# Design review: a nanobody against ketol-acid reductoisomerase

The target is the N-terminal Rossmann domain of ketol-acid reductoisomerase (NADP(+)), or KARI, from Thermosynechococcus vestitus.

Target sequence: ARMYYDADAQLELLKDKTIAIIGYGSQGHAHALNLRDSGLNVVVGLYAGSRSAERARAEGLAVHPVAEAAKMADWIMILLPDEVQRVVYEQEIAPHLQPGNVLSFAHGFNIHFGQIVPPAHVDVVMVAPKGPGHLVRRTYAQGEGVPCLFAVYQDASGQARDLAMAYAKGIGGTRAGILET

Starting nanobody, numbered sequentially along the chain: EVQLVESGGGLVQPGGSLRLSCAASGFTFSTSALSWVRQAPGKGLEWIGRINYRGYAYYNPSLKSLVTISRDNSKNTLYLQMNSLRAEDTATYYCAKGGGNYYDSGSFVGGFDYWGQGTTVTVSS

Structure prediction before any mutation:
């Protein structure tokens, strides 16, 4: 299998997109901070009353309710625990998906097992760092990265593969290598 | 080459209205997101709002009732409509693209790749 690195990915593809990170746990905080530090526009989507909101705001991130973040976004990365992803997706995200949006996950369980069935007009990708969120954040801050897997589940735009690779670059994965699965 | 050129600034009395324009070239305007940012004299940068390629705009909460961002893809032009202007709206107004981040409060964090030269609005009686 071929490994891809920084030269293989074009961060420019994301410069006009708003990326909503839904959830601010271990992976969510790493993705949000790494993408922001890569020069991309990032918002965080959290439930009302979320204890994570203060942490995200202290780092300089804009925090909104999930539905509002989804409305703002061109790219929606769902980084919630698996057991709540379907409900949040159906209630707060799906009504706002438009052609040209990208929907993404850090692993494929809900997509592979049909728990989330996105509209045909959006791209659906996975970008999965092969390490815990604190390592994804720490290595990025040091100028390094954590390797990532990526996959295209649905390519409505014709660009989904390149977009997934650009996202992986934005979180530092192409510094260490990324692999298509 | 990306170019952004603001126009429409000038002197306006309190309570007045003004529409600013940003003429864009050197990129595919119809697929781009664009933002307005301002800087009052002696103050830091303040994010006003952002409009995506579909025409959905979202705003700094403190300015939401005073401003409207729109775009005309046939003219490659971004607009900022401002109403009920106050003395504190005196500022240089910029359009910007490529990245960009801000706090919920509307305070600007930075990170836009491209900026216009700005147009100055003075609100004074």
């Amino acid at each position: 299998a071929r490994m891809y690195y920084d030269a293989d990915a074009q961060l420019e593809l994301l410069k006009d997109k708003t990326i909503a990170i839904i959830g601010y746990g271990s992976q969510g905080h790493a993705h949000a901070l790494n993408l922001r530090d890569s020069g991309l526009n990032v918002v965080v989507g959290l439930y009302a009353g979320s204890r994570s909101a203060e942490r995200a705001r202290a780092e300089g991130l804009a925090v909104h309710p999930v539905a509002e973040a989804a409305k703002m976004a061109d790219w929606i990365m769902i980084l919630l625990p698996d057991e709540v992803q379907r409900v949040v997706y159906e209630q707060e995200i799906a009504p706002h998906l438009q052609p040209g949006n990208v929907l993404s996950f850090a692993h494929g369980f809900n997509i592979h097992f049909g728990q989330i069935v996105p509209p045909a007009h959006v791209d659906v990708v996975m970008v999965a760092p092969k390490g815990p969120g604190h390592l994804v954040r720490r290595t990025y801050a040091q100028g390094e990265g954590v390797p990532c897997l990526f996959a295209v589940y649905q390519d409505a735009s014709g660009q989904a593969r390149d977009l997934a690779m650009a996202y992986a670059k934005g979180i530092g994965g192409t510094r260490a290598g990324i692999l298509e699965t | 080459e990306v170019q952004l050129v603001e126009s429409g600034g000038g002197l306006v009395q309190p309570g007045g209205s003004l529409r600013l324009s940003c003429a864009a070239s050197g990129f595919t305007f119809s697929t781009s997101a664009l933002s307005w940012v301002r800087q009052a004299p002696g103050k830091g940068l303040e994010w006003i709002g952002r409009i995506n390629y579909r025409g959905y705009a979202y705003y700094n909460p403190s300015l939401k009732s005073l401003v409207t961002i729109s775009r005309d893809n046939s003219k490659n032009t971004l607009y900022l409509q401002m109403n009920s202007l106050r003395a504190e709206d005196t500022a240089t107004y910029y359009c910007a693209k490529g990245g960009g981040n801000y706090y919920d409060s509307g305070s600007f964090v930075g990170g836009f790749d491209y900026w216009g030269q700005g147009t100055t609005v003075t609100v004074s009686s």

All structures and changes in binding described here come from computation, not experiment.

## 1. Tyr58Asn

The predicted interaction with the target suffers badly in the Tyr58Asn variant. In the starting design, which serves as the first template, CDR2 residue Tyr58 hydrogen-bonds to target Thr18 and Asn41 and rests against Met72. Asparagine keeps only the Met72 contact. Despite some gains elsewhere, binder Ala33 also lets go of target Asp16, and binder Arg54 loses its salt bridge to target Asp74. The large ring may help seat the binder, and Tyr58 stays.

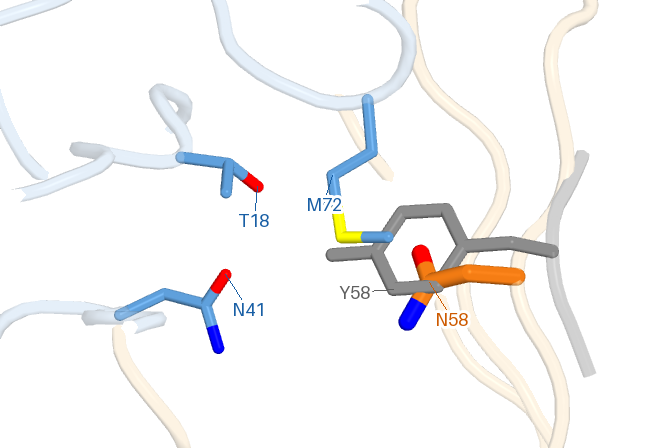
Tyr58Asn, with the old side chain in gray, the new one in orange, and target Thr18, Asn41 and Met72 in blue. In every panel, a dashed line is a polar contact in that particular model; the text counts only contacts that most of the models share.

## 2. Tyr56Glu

==

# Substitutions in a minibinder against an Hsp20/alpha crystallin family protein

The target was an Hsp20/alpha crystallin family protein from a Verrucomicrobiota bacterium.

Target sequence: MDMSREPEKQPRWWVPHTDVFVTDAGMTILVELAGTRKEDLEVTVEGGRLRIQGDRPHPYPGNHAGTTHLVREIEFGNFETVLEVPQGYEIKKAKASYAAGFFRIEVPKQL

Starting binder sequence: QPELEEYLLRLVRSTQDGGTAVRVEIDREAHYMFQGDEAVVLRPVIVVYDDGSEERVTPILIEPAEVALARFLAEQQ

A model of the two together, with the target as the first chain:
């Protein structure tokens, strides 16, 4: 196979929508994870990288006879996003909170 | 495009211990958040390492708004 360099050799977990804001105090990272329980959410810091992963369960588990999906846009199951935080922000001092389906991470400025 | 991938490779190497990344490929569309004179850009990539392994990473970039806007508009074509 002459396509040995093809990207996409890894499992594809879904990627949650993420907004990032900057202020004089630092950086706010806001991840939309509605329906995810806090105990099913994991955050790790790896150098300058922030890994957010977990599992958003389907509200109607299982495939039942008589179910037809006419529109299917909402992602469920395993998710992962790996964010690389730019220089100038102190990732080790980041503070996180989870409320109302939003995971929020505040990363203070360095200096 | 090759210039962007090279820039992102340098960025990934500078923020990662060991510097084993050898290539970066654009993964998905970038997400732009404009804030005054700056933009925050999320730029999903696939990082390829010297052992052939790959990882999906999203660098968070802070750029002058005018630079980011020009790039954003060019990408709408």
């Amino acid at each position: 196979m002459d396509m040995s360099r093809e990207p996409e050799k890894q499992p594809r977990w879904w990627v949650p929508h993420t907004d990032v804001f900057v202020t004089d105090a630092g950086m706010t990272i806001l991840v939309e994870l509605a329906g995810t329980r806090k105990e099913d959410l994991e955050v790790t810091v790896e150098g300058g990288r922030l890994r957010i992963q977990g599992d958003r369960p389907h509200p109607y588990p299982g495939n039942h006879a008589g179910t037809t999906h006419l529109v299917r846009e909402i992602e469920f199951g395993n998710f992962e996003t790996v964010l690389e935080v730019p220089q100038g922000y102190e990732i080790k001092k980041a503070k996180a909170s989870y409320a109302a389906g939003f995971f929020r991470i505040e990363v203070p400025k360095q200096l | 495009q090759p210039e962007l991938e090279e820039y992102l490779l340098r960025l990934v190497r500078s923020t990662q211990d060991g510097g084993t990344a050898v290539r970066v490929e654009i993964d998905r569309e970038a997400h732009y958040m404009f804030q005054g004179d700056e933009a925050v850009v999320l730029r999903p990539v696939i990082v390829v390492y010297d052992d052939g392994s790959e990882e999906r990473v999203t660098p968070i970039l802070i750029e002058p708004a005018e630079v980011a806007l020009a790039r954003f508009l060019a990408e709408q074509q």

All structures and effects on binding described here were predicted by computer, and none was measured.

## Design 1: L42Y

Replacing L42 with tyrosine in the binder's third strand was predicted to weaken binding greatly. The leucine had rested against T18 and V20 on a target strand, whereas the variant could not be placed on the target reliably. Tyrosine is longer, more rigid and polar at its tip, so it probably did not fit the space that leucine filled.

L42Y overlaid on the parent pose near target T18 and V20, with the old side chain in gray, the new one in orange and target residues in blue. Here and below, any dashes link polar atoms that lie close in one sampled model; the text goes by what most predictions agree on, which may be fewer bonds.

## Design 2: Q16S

• Activity
Return the lines above that include the string "crystallin".

• Written solution
# Substitutions in a minibinder against an Hsp20/alpha crystallin family protein
The target was an Hsp20/alpha crystallin family protein from a Verrucomicrobiota bacterium.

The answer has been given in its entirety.